Die Bank of Japan hat den Leitzins heute Morgen zum Abschluss ihrer Sitzung wie erwartet unverändert bei 0,25% belassen. Angesichts des ungewissen Ausgangs der Parlamentswahlen in Japan und der bevorstehenden US-Wahlen ist dies eine Art Anerkennung der aktuellen politischen Risiken, so Volkmar Baur, Devisenanalyst bei der Commerzbank.

JPY könnte wieder schwächer werden

„Auch die Bank of Japan hat ihre Konjunkturprognosen im Vergleich zu vor drei Monaten kaum verändert.
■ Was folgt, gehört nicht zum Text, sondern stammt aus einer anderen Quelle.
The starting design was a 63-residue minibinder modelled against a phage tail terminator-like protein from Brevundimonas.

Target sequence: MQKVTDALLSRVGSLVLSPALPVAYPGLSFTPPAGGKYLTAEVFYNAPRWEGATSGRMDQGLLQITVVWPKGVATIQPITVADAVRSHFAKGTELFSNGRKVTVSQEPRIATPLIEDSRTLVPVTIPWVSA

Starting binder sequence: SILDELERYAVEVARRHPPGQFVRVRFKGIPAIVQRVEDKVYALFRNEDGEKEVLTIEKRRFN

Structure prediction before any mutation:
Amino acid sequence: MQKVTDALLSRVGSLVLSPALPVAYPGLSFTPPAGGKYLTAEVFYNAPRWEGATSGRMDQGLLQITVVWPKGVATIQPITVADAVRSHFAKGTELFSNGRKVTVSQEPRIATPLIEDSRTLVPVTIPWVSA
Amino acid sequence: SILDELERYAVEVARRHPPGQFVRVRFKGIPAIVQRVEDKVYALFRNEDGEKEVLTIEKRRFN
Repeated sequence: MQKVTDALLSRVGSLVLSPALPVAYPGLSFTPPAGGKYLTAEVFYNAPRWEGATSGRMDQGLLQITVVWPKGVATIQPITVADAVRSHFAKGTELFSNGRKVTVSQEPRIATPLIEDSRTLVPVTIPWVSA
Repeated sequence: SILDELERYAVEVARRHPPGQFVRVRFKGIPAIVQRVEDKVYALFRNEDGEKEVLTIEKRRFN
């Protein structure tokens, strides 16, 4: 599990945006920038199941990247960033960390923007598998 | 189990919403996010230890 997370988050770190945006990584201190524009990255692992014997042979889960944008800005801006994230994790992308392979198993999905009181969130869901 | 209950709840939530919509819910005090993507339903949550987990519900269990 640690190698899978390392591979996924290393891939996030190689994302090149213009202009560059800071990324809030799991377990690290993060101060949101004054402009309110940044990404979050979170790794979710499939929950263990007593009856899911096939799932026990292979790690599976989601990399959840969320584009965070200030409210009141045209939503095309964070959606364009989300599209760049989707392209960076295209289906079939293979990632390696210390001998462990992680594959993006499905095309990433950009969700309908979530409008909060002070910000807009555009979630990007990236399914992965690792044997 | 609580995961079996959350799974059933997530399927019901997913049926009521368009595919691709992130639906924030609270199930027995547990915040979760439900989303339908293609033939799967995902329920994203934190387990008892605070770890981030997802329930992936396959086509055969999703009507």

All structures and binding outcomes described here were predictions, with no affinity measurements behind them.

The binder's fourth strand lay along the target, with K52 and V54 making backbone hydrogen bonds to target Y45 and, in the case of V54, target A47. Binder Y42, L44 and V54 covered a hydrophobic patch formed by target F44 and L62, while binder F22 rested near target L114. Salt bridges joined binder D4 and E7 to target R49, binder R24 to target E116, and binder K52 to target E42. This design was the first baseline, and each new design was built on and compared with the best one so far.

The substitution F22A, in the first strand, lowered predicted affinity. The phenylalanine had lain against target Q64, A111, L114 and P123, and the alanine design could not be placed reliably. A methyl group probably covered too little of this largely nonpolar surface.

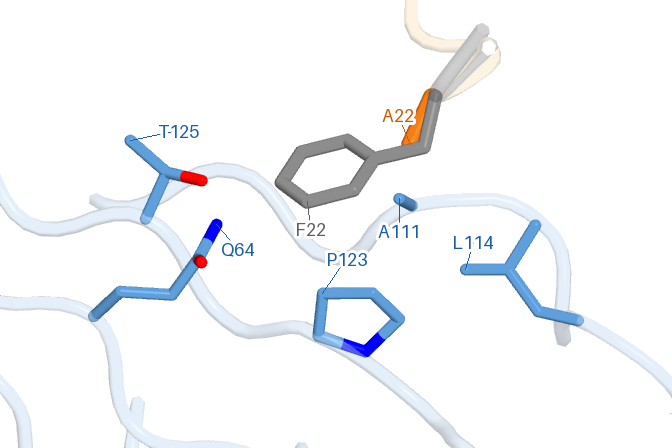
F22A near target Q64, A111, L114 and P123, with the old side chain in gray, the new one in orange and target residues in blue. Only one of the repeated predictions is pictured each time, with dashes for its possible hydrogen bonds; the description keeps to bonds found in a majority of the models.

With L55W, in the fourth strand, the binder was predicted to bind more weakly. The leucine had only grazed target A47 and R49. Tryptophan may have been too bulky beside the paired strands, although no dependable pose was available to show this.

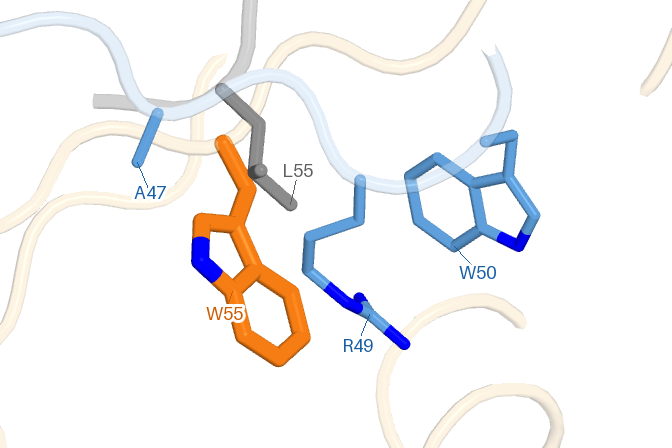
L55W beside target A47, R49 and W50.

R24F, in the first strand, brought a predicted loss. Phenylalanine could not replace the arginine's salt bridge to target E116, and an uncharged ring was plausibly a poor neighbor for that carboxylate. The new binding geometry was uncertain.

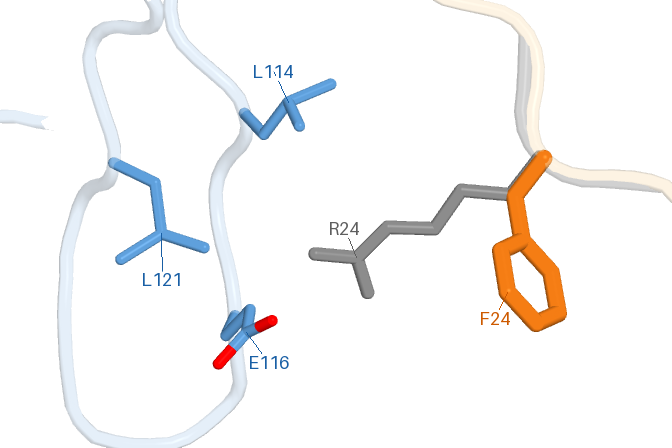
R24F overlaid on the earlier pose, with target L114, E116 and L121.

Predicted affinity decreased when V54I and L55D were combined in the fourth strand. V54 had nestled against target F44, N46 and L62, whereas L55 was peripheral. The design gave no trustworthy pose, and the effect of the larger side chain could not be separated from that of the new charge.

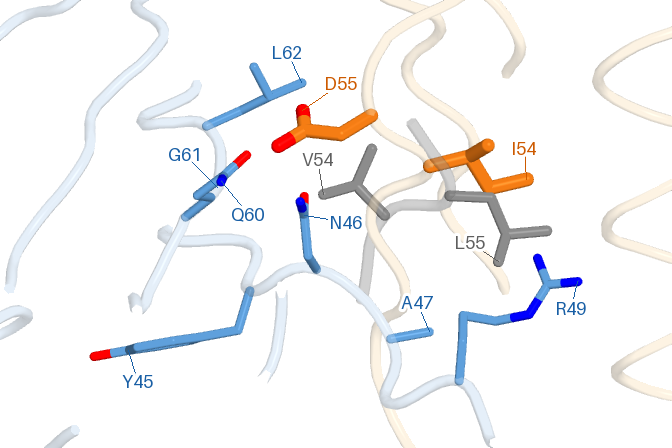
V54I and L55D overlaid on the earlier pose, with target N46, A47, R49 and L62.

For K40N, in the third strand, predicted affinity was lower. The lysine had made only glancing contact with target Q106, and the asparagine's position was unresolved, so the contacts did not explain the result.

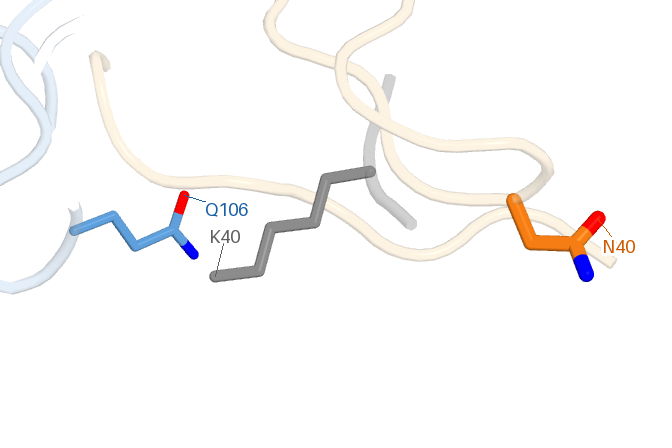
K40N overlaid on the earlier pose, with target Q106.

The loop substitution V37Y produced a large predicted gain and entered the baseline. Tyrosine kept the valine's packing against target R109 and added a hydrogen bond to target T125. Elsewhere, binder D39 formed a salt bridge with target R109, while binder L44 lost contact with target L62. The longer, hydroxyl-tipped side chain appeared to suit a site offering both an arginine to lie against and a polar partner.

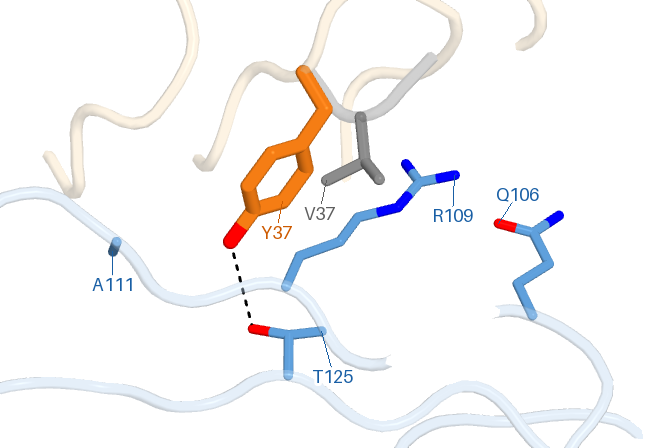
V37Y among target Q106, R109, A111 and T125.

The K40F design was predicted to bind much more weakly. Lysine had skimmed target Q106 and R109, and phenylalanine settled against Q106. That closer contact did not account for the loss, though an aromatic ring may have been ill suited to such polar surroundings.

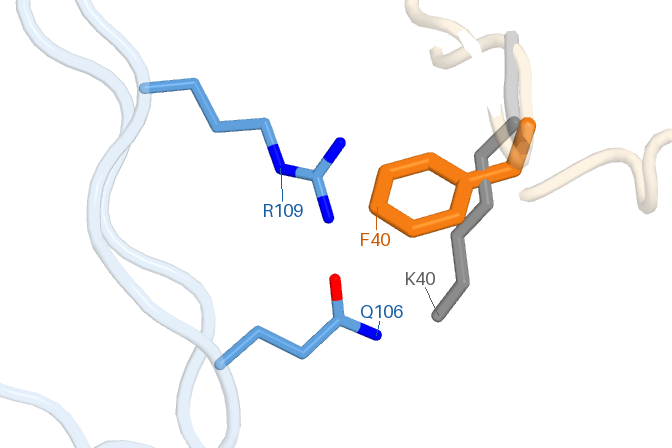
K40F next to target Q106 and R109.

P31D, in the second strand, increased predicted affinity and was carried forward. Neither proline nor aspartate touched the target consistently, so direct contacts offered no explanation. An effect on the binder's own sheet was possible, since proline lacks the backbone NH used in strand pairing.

Das Wachstum für das kommende Jahr wurde leicht nach oben revidiert, während die Inflationserwartungen für das kommende Jahr aufgrund niedrigerer Energiepreise leicht nach unten revidiert wurden. Die Bank of Japan ist nach wie vor der Meinung, dass die Zinsen steigen sollten, wenn die Wirtschaft wie erwartet weiter wächst“.

„Wir warten immer noch auf eine Begründung. Sie erwarten ein Wachstum von etwa 1% und eine Inflation von 1,9%. Andere Zentralbanken wären wahrscheinlich zufrieden - Mission erfüllt - und würden einfach abwarten, wie sich die Wirtschaft entwickelt, um auf unvorhergesehene Ereignisse mit einer Straffung oder Lockerung zu reagieren. Es ist nicht klar, warum sie auf Zinserhöhungen drängen, wenn die Prognosen darauf hindeuten, dass Preisstabilität erreicht wird“.

„Ich kann mir vorstellen, dass dieser Wunsch nach einer weiteren Zinserhöhung zu einem weiteren Zinsschritt im Dezember führen wird. Das würde auch den Yen in der Zwischenzeit stärker machen. Ich glaube aber nicht, dass es im nächsten Jahr weitere Zinserhöhungen geben wird, was bedeuten sollte, dass der Yen wieder schwächer wird.